Background
I am working on some personal audio processing and synthesis experiments in the sample domain. I posted here about how a resonant bandpass filter with a given $Q$ and frequency $f_0$ is essentially the same as a damped mass-spring harmonic oscillator set $k$, $m$, and $c$ to get the same $f_0$ and $Q$.
It was commented there my mathematical method (explicit Euler) was likely contributed to instability. I will work on that.
Regardless of stability though, I am trying to understand in this analogy for certain what is analogous in terms of input and output.
1) Input
In audio (resonant bandpass) terms, one passes through an input audio signal sample by sample to the filter. Any audio that is not within the resonant frequency band is filtered out, while those signals within the band are passed through, and resonated based on.
To make the mass spring oscillator perform equally with an input audio signal, what would the audio signal represent?

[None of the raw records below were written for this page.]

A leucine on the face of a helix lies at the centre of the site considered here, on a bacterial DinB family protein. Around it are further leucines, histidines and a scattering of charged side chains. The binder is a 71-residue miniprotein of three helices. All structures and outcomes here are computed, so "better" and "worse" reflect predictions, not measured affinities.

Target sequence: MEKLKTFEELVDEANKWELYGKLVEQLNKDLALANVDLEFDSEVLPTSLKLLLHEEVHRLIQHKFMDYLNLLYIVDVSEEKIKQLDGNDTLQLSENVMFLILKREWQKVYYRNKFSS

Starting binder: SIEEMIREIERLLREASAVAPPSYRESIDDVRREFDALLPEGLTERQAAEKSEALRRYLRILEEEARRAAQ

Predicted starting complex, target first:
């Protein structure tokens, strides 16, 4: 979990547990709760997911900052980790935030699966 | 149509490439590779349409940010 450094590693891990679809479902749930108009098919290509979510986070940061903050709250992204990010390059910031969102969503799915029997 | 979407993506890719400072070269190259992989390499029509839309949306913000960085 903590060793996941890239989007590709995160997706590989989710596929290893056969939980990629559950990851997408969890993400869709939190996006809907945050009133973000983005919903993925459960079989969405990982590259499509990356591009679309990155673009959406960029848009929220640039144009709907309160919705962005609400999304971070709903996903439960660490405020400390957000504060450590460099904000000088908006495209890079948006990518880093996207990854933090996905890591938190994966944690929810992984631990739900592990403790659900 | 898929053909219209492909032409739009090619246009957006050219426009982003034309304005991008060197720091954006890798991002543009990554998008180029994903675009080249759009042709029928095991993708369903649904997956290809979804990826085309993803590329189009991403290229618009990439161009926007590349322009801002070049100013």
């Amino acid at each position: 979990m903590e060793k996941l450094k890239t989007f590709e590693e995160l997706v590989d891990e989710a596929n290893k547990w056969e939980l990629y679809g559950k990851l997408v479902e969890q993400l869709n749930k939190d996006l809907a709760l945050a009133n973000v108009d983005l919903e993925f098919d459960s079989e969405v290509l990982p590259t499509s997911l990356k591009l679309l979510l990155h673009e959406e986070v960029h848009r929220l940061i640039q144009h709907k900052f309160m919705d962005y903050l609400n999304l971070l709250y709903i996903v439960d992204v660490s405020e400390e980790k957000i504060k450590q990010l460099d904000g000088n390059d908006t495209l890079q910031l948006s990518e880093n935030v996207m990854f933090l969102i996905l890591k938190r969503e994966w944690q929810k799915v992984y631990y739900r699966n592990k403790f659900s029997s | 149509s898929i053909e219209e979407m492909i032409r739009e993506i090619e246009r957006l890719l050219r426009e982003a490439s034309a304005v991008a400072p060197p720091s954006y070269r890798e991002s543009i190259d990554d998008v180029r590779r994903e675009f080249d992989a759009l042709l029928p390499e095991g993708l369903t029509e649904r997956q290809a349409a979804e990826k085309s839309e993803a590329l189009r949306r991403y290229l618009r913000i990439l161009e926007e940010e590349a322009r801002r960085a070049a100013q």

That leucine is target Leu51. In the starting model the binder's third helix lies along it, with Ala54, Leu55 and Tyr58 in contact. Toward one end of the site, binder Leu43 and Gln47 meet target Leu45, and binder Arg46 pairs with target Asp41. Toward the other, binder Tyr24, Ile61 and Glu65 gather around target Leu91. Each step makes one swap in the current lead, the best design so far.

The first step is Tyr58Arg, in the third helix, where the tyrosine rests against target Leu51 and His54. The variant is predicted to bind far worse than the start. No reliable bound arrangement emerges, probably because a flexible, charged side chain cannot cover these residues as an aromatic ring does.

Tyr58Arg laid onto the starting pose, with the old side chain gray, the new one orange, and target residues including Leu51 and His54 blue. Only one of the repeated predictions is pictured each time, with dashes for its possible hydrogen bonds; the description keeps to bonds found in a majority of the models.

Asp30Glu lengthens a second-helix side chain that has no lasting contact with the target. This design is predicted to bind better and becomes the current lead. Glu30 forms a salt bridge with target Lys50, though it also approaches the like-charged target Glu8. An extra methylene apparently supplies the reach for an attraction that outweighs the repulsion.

How would it be "inputted" to the damped mass-spring oscillator equation of motion?
Do you just add the input audio sample to the existing position of the mass-spring oscillator?

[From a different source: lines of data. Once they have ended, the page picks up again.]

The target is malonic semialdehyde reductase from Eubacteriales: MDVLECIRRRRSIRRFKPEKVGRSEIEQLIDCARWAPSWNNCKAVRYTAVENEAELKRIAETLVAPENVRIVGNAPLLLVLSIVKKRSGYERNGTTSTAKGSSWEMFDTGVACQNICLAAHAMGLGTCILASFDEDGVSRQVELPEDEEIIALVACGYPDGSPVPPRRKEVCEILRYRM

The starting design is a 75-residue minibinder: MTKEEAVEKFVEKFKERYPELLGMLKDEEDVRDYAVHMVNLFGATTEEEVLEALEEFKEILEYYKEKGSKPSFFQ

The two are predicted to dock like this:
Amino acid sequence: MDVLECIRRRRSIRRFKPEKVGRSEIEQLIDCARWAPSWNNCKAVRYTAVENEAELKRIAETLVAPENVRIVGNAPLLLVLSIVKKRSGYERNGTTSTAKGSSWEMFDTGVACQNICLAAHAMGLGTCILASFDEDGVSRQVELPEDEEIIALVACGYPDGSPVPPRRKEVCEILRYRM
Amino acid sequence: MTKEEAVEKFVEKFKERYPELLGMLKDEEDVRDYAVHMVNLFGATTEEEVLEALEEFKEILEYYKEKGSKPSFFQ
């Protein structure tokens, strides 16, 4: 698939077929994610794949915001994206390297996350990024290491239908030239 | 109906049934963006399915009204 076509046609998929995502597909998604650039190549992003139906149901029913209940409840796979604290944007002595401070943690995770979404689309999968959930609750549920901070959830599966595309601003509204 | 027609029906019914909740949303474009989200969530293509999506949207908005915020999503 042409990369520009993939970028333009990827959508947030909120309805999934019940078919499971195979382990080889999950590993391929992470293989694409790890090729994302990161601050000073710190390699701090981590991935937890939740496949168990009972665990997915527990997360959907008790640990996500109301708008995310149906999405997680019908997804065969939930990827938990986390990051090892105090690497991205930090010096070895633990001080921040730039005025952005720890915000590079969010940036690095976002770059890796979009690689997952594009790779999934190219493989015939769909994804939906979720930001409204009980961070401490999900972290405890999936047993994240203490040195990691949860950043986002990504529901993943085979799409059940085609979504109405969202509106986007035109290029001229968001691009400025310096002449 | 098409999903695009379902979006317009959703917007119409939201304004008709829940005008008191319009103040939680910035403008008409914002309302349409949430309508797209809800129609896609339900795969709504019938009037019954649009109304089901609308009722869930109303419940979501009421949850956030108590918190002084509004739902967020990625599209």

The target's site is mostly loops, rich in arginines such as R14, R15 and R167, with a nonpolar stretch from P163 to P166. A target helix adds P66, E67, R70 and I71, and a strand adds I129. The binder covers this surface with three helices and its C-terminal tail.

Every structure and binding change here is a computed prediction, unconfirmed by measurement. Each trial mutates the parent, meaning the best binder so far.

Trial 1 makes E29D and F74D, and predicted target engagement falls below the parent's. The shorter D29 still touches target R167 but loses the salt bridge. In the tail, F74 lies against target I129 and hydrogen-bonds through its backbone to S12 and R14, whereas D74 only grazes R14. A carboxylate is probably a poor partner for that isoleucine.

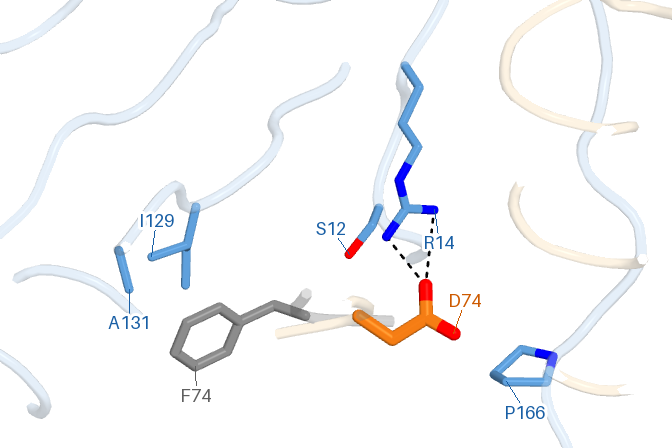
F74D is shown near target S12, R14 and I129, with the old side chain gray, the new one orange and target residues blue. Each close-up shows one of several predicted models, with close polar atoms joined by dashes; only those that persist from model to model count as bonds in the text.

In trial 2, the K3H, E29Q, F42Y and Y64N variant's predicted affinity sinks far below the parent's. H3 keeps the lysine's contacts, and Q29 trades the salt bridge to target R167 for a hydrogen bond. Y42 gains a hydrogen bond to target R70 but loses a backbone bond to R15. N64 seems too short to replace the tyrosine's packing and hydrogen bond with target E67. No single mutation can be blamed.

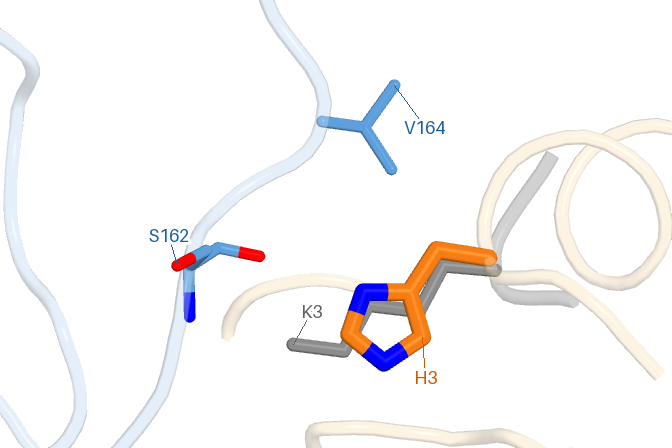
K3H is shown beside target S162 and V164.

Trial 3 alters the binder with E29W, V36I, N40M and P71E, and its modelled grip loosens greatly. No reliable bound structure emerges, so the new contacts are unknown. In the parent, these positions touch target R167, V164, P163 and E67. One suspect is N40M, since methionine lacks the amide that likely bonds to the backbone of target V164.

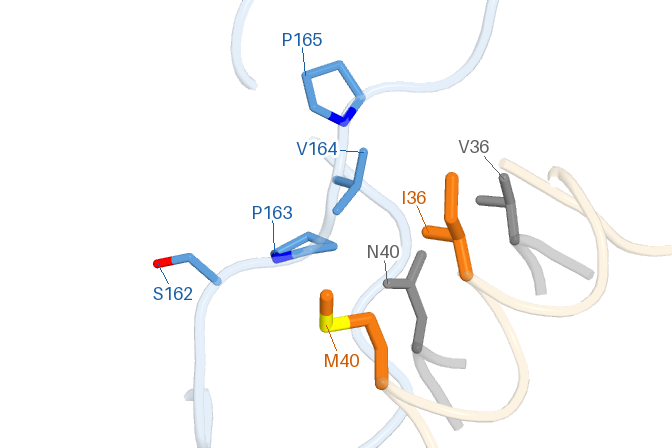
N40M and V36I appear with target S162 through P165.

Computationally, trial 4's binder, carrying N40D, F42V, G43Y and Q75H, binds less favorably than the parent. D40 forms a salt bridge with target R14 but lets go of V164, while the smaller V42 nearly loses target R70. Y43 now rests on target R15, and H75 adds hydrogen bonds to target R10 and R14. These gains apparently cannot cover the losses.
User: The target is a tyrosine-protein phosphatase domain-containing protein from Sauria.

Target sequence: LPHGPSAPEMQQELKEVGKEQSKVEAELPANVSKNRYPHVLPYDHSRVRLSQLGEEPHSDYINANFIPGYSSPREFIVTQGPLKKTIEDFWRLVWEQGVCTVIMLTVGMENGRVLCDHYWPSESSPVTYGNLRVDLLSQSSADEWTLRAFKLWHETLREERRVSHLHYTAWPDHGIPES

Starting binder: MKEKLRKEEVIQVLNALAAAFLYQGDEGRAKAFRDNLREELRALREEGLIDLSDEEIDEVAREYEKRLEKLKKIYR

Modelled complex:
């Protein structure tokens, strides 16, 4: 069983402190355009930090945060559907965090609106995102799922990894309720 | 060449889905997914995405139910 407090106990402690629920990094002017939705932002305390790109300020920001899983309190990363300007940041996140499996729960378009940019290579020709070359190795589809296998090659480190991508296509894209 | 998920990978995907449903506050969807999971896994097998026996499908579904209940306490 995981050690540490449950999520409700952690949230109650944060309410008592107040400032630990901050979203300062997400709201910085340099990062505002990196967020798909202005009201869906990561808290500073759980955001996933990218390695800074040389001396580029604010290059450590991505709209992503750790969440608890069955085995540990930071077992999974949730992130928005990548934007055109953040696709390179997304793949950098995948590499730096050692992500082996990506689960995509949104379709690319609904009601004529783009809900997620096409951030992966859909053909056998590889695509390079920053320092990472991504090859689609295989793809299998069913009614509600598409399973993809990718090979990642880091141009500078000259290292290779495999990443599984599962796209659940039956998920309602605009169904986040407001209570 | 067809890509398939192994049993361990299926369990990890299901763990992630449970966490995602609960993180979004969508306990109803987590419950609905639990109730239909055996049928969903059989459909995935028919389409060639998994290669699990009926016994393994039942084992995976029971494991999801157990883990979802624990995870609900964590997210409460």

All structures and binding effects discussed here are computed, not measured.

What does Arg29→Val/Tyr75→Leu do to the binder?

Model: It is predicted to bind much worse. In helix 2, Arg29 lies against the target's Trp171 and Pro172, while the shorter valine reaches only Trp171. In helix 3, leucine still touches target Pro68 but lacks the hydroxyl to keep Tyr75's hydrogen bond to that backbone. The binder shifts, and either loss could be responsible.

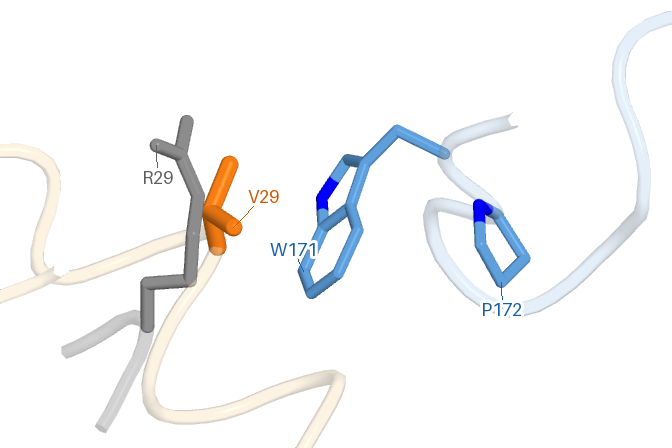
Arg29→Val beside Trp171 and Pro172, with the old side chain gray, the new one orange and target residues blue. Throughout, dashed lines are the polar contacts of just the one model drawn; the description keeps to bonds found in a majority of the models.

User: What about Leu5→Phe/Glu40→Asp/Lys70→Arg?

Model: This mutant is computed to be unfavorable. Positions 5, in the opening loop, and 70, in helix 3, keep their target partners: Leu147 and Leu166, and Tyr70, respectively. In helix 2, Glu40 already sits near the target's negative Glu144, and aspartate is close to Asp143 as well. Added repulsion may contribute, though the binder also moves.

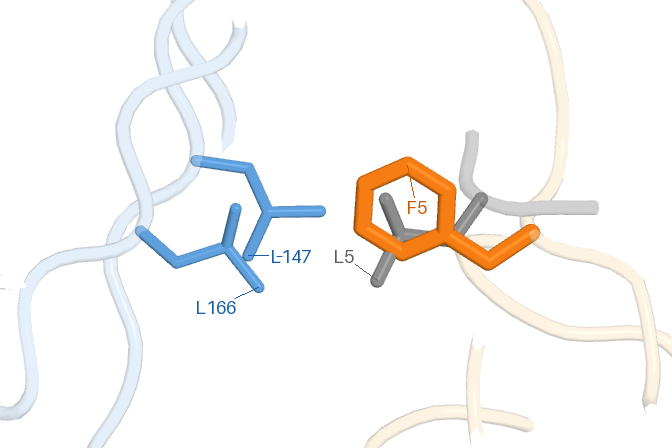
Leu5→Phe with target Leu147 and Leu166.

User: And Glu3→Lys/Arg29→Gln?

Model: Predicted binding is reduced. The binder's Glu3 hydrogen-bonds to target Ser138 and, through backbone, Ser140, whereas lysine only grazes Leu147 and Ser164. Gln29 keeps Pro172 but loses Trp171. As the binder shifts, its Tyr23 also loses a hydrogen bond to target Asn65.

In my prior post, I thought maybe I need to convert the input into a force (derive twice the input), and apply it as an external force driving the damped mass-spring oscillator ($y = -kx - cx_t + F_i$). But I am not sure if that is legitimate. Maybe that is completely wrong.
I am not sure I am doing this correctly either way.
2) Output
Output of the resonant bandpass filter in usual audio usage is just of course audio yet again (like input), filtered from input.
I presume output of the mass-spring oscillator to match this should just be the amplitude of the mass (ie. $x$ in $y= -kx - cx_t$) at each sample, since its amplitude of motion is directly a harmonic oscillator (and so is the resonant bandpass).
But if I convert input from audio into force in the mass-spring oscillator to get it to behave correctly, do I need to do any conversion on output of the mass-spring oscillator to get it to be audio?
Thanks for any help understanding this analogy and what, if anything, I am getting right or wrong with it.